Certaines rencontres vous touchent sans prévenir. Quand elle arrive dans un café du Plateau coiffée d’un bonnet style hip-hop, Coralie Brot fait d’abord penser à une ado comme les autres. Elle vient pourtant de quitter son club d’escrime lyonnais pour intégrer le très prestigieux Insep (Institut national du sport, de l’expertise et de la performance) à Paris. « C’était pour moi un énorme dilemme. J’envisageais de rester à la Croix-Rousse pour devenir pompier volontaire. J’ai réussi tous les tests sauf celui de la traction », explique-t-elle. Partie remise.
En attendant, elle a surpris tout le monde en gagnant le mois dernier le circuit national de Bordeaux après une blessure et sept mois sans compétition. « Même les coaches ne s’y attendaient pas. Mais moi, dans ma tête, je n’ai cessé de me répéter “Je gagne !” », confie-t-elle. La victoire lui a ouvert les portes de la Coupe du monde qui débute ce 11 janvier avant d’autres compétitions, notamment outre-Atlantique.
Cuirasse.
Mais son parcours est loin d’être parsemé de pétales de rose. Coralie a grandi à la Croix-Rousse entourée de sa mère, professeur de musique et de sa sœur jumelle, son père ayant, lui, préféré reconstruire sa vie ailleurs. « J’ai dû tout au plus le voir un ou deux mois d’affilée dans ma vie », lâche-t-elle, avouant que cette absence a contribué à renforcer sa cuirasse. Contrebassiste et footballeuse depuis l’enfance, elle a décliné deux offres de l’OL féminin. « Je préférais continuer à jouer avec les garçons. Il y a trop d’embrouilles avec les filles. » Elle se lance finalement dans l’escrime après avoir lu un flyer récupéré par sa mère et destiné, à l’origine, à sa sœur. « J’aime le fait de porter une arme, un uniforme. Dans l’escrime on est face à soi. Je suis mon plus grand adversaire. »

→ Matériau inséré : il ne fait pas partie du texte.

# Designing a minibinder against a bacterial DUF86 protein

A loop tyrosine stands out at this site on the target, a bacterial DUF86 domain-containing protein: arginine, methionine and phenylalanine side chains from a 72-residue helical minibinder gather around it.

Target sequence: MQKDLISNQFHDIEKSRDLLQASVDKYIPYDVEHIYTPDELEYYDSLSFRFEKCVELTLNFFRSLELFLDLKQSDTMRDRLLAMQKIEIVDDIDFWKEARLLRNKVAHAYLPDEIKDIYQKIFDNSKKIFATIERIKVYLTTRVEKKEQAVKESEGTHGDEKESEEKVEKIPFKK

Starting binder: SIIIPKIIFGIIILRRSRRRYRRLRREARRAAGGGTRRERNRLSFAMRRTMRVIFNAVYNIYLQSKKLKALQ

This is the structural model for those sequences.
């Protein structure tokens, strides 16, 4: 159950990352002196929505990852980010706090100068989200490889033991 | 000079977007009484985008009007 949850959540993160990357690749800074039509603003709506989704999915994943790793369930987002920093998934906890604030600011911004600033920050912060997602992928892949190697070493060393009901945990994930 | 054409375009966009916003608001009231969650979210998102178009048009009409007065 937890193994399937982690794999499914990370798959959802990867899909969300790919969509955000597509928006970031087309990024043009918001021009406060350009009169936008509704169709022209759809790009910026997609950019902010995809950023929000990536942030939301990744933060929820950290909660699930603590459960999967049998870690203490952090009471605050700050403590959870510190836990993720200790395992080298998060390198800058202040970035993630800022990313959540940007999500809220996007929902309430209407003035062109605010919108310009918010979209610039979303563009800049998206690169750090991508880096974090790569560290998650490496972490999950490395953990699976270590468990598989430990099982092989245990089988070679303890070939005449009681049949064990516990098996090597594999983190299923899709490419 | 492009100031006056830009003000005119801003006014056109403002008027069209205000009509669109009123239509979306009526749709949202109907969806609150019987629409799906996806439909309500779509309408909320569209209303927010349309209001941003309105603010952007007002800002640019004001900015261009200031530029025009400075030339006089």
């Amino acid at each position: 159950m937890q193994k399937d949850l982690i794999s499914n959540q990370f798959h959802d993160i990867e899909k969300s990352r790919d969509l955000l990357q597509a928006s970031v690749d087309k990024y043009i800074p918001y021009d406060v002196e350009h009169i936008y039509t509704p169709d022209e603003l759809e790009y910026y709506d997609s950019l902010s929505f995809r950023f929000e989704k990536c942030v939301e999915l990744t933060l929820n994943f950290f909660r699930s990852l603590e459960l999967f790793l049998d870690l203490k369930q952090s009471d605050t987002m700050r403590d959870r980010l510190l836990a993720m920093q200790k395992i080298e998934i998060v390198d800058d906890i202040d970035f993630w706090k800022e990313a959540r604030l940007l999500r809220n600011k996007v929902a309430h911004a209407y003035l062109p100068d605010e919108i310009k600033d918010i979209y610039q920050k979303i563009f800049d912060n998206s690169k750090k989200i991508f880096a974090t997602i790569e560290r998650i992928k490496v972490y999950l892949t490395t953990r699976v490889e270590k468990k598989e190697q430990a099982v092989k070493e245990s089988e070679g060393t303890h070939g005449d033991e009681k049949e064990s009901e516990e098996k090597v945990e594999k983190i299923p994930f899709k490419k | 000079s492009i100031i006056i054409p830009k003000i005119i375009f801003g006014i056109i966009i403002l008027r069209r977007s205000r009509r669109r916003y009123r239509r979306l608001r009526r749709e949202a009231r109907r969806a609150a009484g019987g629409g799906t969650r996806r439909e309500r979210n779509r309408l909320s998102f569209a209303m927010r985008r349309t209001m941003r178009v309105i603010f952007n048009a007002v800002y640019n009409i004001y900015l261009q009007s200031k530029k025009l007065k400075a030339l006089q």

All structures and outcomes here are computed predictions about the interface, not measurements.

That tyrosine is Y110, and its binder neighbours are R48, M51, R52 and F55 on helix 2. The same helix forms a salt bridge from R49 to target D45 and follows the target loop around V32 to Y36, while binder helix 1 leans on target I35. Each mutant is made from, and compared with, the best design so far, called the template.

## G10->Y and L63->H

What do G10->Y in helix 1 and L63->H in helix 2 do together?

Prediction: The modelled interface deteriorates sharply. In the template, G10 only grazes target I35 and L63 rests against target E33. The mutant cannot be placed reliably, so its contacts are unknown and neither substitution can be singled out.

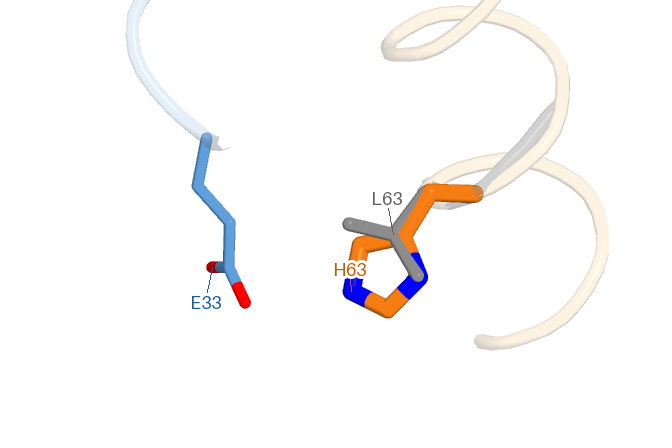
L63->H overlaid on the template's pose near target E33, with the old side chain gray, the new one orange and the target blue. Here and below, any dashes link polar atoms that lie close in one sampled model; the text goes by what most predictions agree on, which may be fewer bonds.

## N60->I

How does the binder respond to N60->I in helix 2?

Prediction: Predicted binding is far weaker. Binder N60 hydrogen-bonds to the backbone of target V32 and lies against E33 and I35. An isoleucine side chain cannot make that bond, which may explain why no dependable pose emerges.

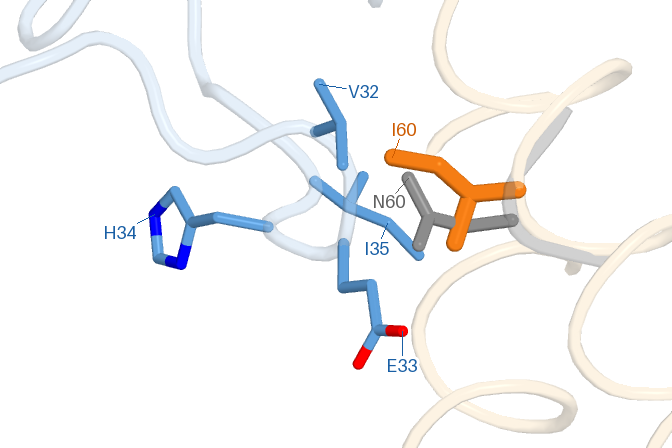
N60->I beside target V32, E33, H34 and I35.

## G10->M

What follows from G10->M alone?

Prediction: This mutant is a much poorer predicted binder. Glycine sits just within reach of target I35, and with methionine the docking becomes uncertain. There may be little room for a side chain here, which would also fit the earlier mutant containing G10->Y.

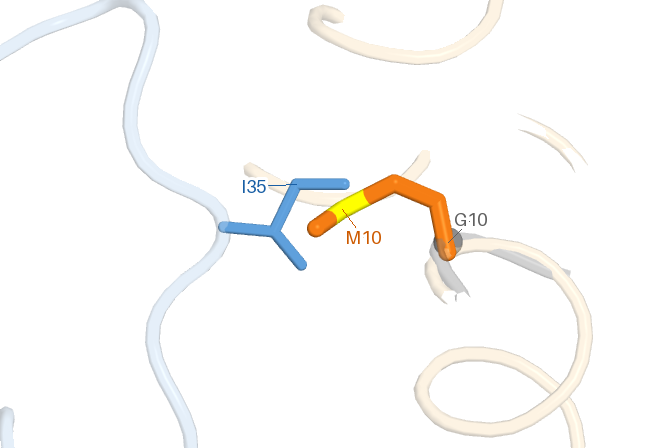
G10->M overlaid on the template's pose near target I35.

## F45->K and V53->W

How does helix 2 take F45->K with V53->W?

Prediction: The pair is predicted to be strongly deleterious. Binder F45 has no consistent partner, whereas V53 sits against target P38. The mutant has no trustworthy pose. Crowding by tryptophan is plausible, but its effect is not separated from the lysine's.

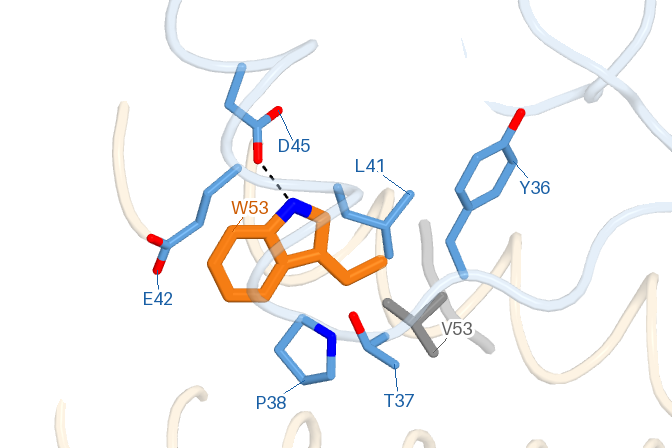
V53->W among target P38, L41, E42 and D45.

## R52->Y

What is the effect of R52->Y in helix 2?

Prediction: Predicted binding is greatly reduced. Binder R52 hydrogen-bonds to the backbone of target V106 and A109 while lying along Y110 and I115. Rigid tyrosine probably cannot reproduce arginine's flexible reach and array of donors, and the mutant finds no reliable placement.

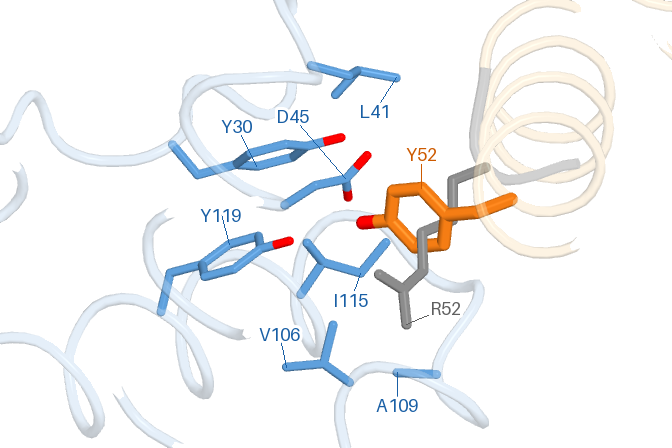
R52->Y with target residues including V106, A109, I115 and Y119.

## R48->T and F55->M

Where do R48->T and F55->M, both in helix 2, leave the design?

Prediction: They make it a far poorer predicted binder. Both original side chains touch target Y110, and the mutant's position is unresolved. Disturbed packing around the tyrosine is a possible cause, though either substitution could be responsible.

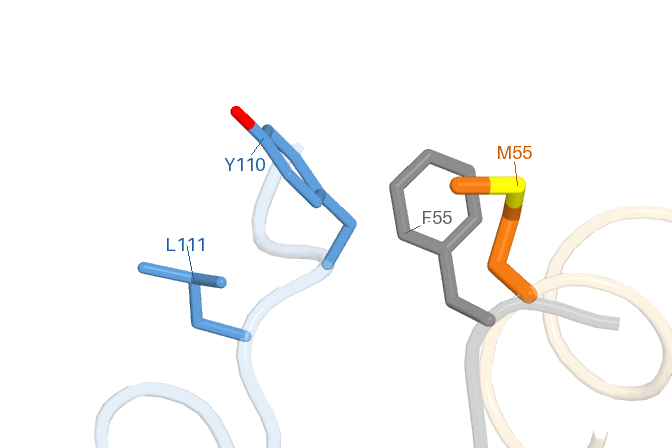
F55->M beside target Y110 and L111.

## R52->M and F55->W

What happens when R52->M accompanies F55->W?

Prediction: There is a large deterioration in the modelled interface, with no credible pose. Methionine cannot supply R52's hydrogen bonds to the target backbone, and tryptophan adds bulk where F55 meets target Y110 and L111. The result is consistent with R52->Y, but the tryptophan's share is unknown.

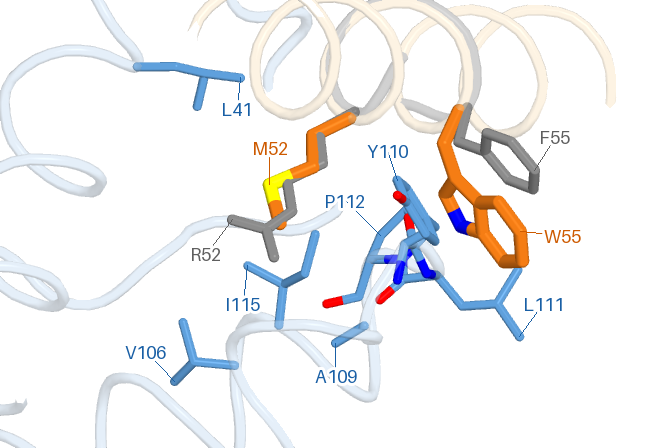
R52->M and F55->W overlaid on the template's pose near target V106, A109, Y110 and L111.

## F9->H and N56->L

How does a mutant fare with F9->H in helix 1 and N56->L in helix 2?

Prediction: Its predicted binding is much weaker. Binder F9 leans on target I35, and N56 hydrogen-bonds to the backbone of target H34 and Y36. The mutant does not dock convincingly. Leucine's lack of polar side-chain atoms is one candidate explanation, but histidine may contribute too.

Sérieusement blessée au genou en 2013, Coralie a bien failli jeter l’éponge. « Plus personne ne croyait en moi. Mais avec l’aide d’un coach mental, j’ai retrouvé la force d’y croire et de voir chaque facette de ma vie sous une lueur positive. » Et celle qui, à ses débuts, avait fait sourire son maître d’armes en annonçant « un jour, je ferai les JO » pourrait bien voir son rêve se concrétiser l’année prochaine à Tokyo. « Je vais tout mettre en œuvre pour », prévient-elle.
Longtemps silencieuse derrière son masque, la Croix-Roussienne a appris à lâcher prise pour exprimer sa soif de victoire. « Pour certains fleurettistes, crier est naturel. Au début, j’avais un peu peur de donner de la voix même si à l’intérieur j’étais à 110 %. » Elle marque une pause, fixe l’horizon à l’extérieur avec son regard vert noisette et sourit. « Après la compétition de Bordeaux, je n’avais plus de voix. Je n’avais jamais autant crié. »
Romain Desgrand
Bio Express
23 ans. Avant de rejoindre l’Insep à Paris l’été dernier, Coralie était membre du Masque de fer, club d’escrime situé dans le 6e. Elle a toujours été encouragée par Nicolas Beaudan, son maître d’armes et « deuxième père ». Elle fait aujourd’hui partie du club de Rueil Malmaison.
Son spot favori
La place Flammarion où elle aime retrouver ses amis.